One day, on assignment researching non-canonical functions of aminoacyl-tRNA synthetases — housekeeping enzymes essential for protein synthesis — Pallob Barai noticed an intriguing pattern.
“A particular AARS enzyme, TARS1, was found to be correlated with poor patient survival in different cancers, particularly non-small cell lung cancer,” recalled Barai, a PhD student in Cell and Developmental Biology.
To see if this correlation had a causal basis, he and PhD student Reean Abdullah, both students in the lab of Professor Jie Chen, designed a series of experiments that would deplete endogenous TARS1 and then reintroduce TARS1 or its mutants in cells.
In doing so, the team revealed how TARS1, by binding to a Janus kinase (JAK) and STAT3 — a well-known oncogene found in multiple types of cancers — activates STAT3, thus proving the TARS1-cancer correlation as a causal relationship and unveiling a mechanism that causes certain cancers to become so aggressive.
Their findings, “Threonyl-tRNA synthetase activates STAT3 by a nontranslational mechanism,” were published in the Journal of Biological Chemistry. The article earned an Editors’ Pick commendation from the journal’s staff.

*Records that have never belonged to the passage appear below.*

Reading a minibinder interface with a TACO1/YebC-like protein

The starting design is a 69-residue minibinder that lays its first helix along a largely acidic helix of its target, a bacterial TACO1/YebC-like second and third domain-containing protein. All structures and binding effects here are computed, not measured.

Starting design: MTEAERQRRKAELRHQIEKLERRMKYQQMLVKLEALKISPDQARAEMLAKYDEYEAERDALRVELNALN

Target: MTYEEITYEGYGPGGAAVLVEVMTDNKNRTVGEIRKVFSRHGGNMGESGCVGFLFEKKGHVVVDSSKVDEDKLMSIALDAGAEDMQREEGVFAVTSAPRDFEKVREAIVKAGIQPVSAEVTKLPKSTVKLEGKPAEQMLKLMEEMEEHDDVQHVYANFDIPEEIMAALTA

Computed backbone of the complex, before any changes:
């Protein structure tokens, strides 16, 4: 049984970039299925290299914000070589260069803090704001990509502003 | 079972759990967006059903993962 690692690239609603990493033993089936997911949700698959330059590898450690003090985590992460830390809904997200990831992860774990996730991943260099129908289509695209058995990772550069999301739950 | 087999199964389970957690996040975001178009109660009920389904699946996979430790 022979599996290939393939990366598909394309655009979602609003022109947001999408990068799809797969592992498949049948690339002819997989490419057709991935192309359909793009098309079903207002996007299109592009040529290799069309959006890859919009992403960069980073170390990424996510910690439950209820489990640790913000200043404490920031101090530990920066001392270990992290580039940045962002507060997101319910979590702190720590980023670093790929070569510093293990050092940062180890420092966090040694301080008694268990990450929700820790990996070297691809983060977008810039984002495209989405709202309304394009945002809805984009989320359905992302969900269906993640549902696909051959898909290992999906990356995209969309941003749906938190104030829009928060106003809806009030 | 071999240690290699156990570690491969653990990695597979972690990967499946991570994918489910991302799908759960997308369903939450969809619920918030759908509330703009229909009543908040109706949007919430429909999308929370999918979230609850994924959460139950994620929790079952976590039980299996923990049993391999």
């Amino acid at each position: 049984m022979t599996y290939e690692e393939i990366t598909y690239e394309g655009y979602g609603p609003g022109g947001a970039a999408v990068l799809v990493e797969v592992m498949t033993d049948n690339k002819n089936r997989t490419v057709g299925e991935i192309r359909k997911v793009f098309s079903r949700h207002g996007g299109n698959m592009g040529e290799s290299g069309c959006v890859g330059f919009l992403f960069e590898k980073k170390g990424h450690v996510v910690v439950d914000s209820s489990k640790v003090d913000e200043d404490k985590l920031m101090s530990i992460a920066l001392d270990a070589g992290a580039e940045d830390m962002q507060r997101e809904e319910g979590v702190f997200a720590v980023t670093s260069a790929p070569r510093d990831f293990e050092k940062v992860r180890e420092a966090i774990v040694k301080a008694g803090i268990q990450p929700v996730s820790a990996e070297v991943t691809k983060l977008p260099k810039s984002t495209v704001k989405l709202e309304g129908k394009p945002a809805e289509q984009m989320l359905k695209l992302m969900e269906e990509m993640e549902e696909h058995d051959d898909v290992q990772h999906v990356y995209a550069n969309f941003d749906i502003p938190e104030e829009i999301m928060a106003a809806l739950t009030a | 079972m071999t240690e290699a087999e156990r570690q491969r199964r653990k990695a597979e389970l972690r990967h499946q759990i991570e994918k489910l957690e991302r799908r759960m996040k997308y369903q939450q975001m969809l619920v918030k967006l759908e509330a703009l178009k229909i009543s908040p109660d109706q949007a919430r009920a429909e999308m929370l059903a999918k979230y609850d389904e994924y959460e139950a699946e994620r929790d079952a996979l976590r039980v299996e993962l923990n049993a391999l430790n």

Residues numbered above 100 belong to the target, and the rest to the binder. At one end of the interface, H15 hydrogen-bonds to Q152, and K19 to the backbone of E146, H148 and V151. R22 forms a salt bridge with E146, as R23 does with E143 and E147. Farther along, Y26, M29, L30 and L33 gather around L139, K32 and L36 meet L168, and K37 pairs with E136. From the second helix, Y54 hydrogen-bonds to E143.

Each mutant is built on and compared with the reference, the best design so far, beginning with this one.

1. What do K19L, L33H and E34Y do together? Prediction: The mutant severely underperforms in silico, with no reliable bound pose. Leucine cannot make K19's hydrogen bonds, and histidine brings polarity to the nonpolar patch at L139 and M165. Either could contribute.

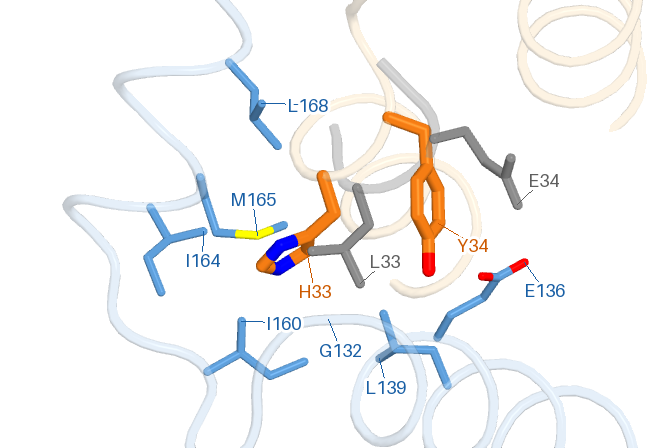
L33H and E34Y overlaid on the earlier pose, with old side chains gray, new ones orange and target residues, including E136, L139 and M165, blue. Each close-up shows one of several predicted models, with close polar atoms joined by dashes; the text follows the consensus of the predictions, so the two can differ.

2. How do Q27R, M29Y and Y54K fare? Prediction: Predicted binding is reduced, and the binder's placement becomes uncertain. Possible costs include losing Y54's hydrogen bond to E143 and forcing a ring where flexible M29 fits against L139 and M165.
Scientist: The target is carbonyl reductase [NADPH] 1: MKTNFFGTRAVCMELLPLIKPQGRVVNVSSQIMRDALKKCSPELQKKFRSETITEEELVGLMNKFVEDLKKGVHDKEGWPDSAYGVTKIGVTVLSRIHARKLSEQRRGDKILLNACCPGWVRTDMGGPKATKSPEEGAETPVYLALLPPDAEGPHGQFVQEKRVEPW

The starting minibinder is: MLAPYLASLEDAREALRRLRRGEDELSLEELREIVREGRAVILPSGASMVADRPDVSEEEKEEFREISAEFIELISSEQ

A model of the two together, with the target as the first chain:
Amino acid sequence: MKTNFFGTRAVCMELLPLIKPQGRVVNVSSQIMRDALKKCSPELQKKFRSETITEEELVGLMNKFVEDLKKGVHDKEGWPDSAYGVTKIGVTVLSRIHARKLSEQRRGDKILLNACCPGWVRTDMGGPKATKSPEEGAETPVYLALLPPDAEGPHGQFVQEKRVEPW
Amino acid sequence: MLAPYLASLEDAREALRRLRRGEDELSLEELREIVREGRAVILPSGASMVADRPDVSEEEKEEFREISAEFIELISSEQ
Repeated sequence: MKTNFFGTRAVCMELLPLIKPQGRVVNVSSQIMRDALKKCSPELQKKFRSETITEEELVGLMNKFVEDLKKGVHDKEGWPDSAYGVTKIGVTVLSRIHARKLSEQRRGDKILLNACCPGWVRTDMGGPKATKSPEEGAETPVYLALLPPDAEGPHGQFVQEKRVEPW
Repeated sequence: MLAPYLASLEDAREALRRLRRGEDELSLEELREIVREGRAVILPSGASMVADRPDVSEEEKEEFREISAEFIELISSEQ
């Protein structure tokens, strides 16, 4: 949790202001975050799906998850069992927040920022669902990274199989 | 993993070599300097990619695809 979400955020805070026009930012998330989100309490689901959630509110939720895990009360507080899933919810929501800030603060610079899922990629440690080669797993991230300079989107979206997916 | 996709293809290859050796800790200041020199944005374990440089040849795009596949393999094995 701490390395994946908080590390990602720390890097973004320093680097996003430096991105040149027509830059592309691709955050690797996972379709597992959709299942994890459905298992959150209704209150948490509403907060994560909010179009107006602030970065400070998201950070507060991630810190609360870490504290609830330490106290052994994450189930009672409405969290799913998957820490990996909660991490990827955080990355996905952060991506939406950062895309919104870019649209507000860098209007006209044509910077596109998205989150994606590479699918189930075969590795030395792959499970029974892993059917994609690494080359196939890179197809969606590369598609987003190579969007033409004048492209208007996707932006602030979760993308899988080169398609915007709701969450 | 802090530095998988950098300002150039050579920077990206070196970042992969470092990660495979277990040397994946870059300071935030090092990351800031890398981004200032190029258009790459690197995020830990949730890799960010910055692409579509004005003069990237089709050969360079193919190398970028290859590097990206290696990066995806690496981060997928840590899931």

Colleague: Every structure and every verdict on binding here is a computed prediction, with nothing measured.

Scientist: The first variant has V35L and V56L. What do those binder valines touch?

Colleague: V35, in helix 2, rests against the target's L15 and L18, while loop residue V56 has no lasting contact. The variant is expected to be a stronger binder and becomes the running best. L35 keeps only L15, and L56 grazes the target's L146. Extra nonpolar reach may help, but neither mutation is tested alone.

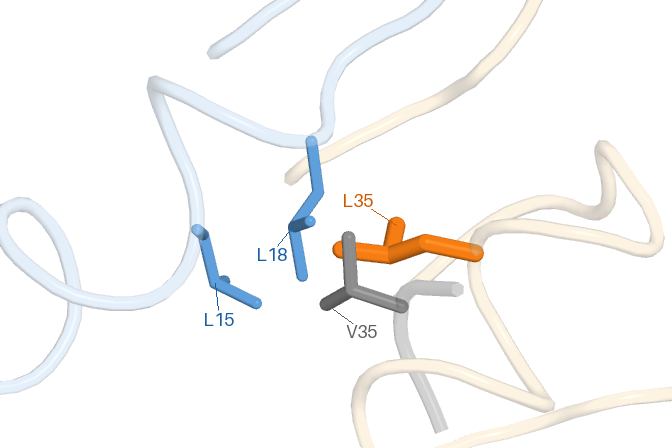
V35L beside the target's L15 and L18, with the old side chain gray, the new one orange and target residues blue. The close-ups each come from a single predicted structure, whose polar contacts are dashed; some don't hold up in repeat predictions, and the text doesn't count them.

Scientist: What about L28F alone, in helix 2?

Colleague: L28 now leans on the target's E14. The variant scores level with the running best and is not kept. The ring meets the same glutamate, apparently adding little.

Dr. Chen’s lab investigates novel signaling mechanisms underlying fundamental cellular and physiological processes in mammals. In this case, the paper’s “nontranslational mechanism” contains three distinct components.
TARS1 acts as a “scaffold,” providing the mechanism’s structural foundation by bringing two signaling components (STAT3 and JAK) into closer proximity, according to Barai.
“TARS1 has multiple domains, and we dissected which of its domains interact with which proteins,” he said. The team found one domain binds JAK, and a different domain binds STAT3. “It’s like TARS1 has one hand holding JAK with the other hand holding STAT3.”
If TARS1 is the cancer proliferation mechanism’s structure, then JAK is its engine. As a protein tyrosine kinase, JAK can phosphorylate STAT3, which in turn moves into the nucleus to regulate gene expression.
“As a transcription factor, [STAT3] activates the expression of genes which lead to cell proliferation, survival, and differentiation,” Abdullah said. “And when it’s constitutively activated, then it starts transcribing genes that are relevant in the hyper-growth of cells. When that happens, you make cancer.”
To prove that TARS1 was the missing piece in JAK activation of STAT3 in cancer, Barai and Abdullah depleted it from cancer cells. When the TARS1 protein level was lowered, drastically smaller amounts of STAT3 were phosphorylated by JAK and cancer cell proliferation was curtailed. In collaboration with Dr. Erik Nelson’s lab, the research team observed reduced tumor formation in a mouse xenograft model when TARS1 protein levels were diminished.
However, researchers did not know what caused TARS1 to be such an effective broker between JAK and STAT3. Was it simply due to TARS1’s ability to hold JAK and STAT3 together, or was protein synthesis still involved?
To find out, Barai and Abdullah overexpressed a mutant version of TARS1 that did not have a protein synthesis function.
“We saw that phenotype to be true: when we reintroduced [catalytically inactive] TARS1, it ‘rescued’ the cell proliferation phenotype,” Barai said. “Meaning that for this mechanism to work, TARS1 does not need translational activity.”
Uncovering TARS1’s role in the JAK-STAT3 pathway carries implications beyond discovering a novel mechanism that potentially propagates non-small cell lung cancer.
“TARS1 has multiple non-catalytic domains that are utilized for non-translational functions,” Abdullah said. “But the interesting thing here was that TARS1 was doing the inverse — utilizing catalytic domains for non-catalytic purposes.”
This TARS1 mechanism may be more widespread than what the Chen lab reported here. TARS1 overexpression is found in many types of human cancers. “Seeing if overexpressed TARS1 can activate oncogenic STAT3 in a variety of cancers — that’s the immediate future direction,” Abdullah said.